Task brief —
Copy exactly, please, each line of the data below until the line that contains "The surface covered" has been copied, beginning at the top.

Given records —
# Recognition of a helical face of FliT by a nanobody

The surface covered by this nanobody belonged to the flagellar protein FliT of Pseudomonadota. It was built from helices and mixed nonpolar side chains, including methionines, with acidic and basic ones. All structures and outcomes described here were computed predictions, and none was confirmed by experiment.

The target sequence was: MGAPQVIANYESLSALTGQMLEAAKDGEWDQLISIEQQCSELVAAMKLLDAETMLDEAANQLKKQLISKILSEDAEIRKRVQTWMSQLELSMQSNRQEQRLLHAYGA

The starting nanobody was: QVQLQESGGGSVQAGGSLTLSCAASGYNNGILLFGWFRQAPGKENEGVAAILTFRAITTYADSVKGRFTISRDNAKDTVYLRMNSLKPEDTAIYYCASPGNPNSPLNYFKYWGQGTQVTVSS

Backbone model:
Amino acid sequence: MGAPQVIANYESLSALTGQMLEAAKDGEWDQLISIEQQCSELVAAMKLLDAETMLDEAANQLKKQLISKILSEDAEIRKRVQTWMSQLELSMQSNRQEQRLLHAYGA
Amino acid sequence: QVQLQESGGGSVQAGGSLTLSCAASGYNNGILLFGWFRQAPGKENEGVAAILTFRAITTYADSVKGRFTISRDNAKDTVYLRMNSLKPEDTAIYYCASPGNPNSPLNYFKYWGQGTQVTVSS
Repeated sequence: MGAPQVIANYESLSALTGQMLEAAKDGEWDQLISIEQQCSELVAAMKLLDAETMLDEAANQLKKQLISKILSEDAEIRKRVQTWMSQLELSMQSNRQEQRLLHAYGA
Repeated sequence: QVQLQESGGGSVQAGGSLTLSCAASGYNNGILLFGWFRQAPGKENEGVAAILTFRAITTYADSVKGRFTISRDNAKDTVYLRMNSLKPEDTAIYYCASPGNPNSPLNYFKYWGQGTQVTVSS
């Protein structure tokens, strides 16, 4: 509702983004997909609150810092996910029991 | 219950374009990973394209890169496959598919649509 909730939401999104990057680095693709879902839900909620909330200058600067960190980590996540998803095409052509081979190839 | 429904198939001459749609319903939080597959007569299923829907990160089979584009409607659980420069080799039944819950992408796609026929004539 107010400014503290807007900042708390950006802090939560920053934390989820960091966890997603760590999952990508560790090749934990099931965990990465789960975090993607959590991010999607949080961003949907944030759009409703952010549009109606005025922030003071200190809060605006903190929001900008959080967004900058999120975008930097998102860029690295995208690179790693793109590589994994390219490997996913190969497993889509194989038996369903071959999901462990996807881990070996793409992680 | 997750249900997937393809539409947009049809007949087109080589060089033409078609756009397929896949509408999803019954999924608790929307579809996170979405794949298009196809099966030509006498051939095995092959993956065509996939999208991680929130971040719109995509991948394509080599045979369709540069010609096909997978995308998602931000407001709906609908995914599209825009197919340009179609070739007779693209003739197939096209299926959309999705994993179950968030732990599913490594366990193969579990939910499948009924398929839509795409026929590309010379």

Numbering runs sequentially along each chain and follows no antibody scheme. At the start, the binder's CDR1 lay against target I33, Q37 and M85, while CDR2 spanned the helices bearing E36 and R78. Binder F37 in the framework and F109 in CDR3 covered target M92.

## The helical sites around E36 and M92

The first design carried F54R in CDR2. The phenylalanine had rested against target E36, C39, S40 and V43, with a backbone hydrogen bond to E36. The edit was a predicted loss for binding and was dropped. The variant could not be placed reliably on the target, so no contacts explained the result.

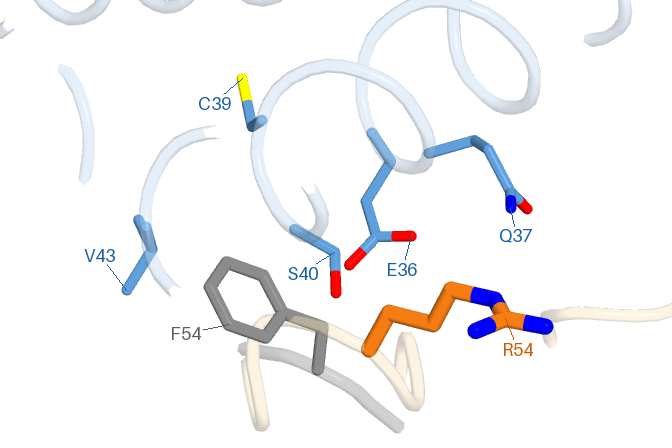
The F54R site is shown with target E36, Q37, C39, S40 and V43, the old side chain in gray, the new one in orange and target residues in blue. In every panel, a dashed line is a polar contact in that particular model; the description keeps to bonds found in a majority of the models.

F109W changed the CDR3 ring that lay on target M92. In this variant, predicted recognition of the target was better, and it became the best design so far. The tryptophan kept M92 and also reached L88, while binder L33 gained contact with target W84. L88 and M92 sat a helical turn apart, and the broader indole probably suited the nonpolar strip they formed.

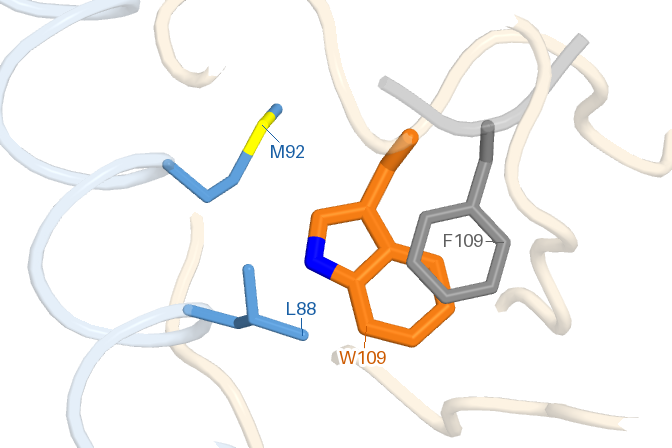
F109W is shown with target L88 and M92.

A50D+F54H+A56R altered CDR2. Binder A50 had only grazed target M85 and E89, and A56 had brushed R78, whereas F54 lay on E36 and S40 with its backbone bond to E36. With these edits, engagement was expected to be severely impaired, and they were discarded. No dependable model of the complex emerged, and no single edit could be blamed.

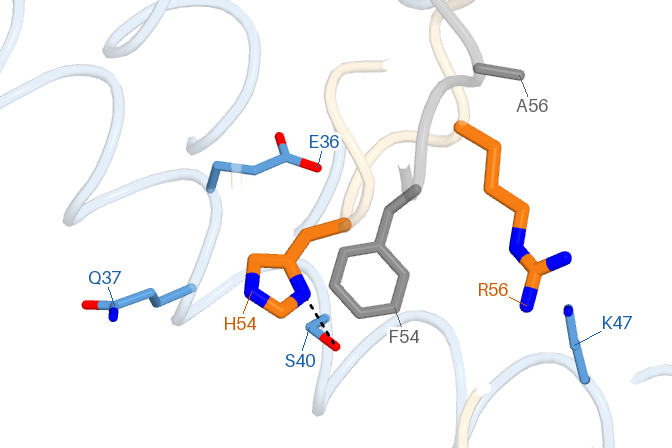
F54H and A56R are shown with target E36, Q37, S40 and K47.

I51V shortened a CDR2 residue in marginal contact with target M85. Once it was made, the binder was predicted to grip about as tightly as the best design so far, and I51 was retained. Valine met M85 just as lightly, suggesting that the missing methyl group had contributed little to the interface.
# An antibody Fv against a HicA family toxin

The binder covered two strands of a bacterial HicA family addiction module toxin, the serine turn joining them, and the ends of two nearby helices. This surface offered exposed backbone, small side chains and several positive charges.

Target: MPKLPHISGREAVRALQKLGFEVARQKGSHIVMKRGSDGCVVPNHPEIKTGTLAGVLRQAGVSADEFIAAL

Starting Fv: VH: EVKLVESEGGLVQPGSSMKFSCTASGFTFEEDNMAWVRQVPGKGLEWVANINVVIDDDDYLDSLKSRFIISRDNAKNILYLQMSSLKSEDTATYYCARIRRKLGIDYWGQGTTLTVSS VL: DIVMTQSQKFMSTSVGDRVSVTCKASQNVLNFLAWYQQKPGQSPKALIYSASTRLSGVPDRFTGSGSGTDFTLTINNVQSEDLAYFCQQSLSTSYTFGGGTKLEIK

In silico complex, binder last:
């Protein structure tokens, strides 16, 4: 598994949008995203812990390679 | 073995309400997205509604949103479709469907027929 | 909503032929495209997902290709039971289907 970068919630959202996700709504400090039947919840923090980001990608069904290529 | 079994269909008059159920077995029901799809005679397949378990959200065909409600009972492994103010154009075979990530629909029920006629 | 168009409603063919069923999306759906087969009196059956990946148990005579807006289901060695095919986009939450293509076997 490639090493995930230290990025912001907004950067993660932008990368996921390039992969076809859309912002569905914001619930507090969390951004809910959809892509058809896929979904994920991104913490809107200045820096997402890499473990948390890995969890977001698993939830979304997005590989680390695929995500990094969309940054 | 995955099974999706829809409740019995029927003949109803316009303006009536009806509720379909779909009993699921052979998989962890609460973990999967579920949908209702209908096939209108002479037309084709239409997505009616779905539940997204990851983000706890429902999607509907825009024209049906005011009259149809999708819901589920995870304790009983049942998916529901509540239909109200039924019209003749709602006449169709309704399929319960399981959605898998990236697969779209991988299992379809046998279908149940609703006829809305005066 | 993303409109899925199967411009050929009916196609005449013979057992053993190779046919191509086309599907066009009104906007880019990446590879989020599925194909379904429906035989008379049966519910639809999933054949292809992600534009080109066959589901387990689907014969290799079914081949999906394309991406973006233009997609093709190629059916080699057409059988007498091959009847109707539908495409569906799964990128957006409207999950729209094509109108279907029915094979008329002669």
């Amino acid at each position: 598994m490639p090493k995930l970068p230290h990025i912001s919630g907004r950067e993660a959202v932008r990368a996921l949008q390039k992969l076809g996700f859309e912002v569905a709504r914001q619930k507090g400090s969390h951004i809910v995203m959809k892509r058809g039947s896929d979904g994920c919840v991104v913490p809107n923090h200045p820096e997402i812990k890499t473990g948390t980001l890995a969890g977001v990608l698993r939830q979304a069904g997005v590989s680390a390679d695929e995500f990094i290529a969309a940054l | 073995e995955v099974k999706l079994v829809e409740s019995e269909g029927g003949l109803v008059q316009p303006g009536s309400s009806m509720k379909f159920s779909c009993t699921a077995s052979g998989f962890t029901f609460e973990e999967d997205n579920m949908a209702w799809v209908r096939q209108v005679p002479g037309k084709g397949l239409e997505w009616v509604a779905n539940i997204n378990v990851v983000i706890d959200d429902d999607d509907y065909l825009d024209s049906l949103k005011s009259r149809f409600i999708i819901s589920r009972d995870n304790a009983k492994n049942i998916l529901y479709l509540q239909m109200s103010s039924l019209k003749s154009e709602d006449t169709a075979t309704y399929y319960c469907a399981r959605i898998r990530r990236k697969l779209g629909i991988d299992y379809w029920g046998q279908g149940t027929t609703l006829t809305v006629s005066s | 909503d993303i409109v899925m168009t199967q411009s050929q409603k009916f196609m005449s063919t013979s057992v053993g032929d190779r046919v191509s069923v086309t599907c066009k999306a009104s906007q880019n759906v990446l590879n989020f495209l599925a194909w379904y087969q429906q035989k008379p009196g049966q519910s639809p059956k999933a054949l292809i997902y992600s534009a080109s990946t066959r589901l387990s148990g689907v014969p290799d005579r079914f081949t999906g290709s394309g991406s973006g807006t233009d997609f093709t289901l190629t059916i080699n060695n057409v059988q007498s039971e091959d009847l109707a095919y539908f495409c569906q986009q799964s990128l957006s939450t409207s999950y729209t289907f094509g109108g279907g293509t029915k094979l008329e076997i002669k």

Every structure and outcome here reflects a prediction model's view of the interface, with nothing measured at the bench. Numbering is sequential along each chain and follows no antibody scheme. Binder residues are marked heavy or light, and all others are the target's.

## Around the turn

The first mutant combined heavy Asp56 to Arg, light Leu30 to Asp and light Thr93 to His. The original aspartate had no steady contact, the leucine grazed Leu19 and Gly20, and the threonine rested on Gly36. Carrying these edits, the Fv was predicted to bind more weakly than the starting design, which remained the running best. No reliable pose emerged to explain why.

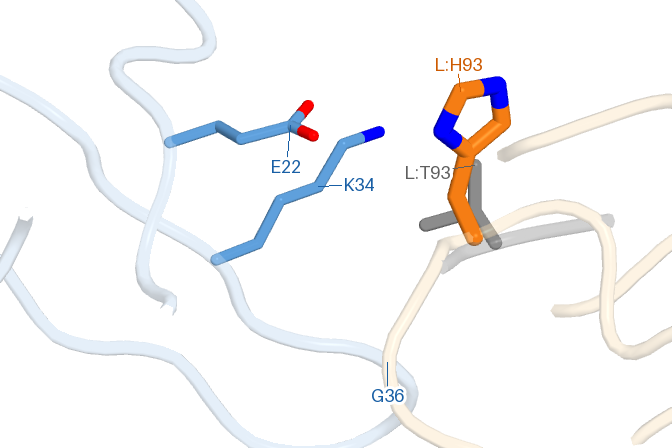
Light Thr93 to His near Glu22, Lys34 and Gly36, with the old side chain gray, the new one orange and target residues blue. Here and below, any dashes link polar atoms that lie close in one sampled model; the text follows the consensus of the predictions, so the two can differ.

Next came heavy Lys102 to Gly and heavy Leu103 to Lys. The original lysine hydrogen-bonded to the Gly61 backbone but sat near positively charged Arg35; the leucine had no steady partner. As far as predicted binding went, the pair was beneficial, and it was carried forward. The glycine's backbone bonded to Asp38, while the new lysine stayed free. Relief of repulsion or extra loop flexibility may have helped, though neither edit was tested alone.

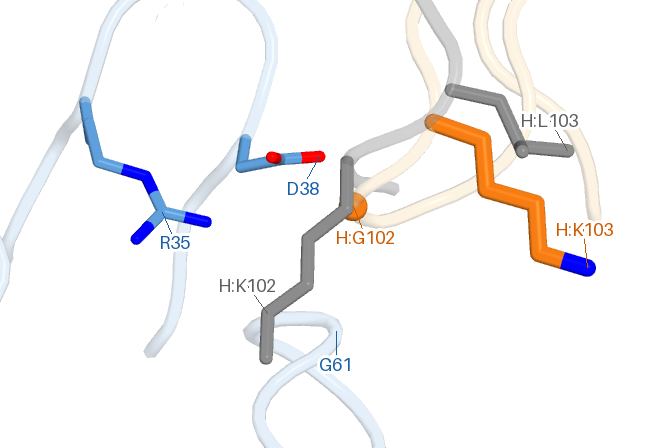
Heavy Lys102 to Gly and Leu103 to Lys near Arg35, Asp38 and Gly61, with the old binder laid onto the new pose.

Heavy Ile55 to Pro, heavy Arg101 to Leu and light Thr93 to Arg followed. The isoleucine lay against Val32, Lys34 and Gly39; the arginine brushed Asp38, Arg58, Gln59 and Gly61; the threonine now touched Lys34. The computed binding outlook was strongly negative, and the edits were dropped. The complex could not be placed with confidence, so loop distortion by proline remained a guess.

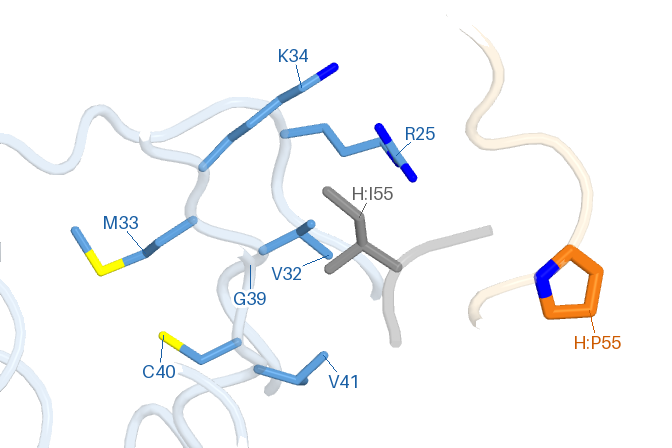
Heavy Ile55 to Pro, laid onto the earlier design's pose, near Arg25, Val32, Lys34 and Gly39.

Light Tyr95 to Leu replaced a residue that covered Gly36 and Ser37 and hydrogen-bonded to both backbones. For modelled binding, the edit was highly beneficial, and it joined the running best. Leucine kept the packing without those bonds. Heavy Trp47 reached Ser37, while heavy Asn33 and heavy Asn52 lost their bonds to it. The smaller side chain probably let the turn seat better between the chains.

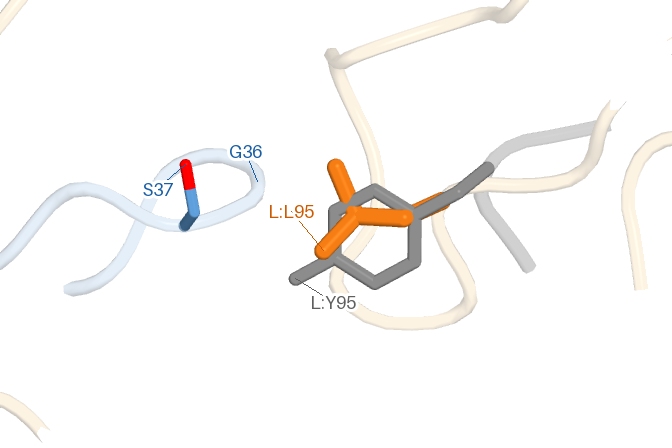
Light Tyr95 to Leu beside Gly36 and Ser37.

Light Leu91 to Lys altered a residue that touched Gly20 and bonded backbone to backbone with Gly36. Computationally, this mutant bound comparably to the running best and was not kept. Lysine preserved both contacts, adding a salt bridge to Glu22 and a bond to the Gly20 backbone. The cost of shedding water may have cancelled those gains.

Written solution —
# Recognition of a helical face of FliT by a nanobody

The surface covered by this nanobody belonged to the flagellar protein FliT of Pseudomonadota. It was built from helices and mixed nonpolar side chains, including methionines, with acidic and basic ones. All structures and outcomes described here were computed predictions, and none was confirmed by experiment.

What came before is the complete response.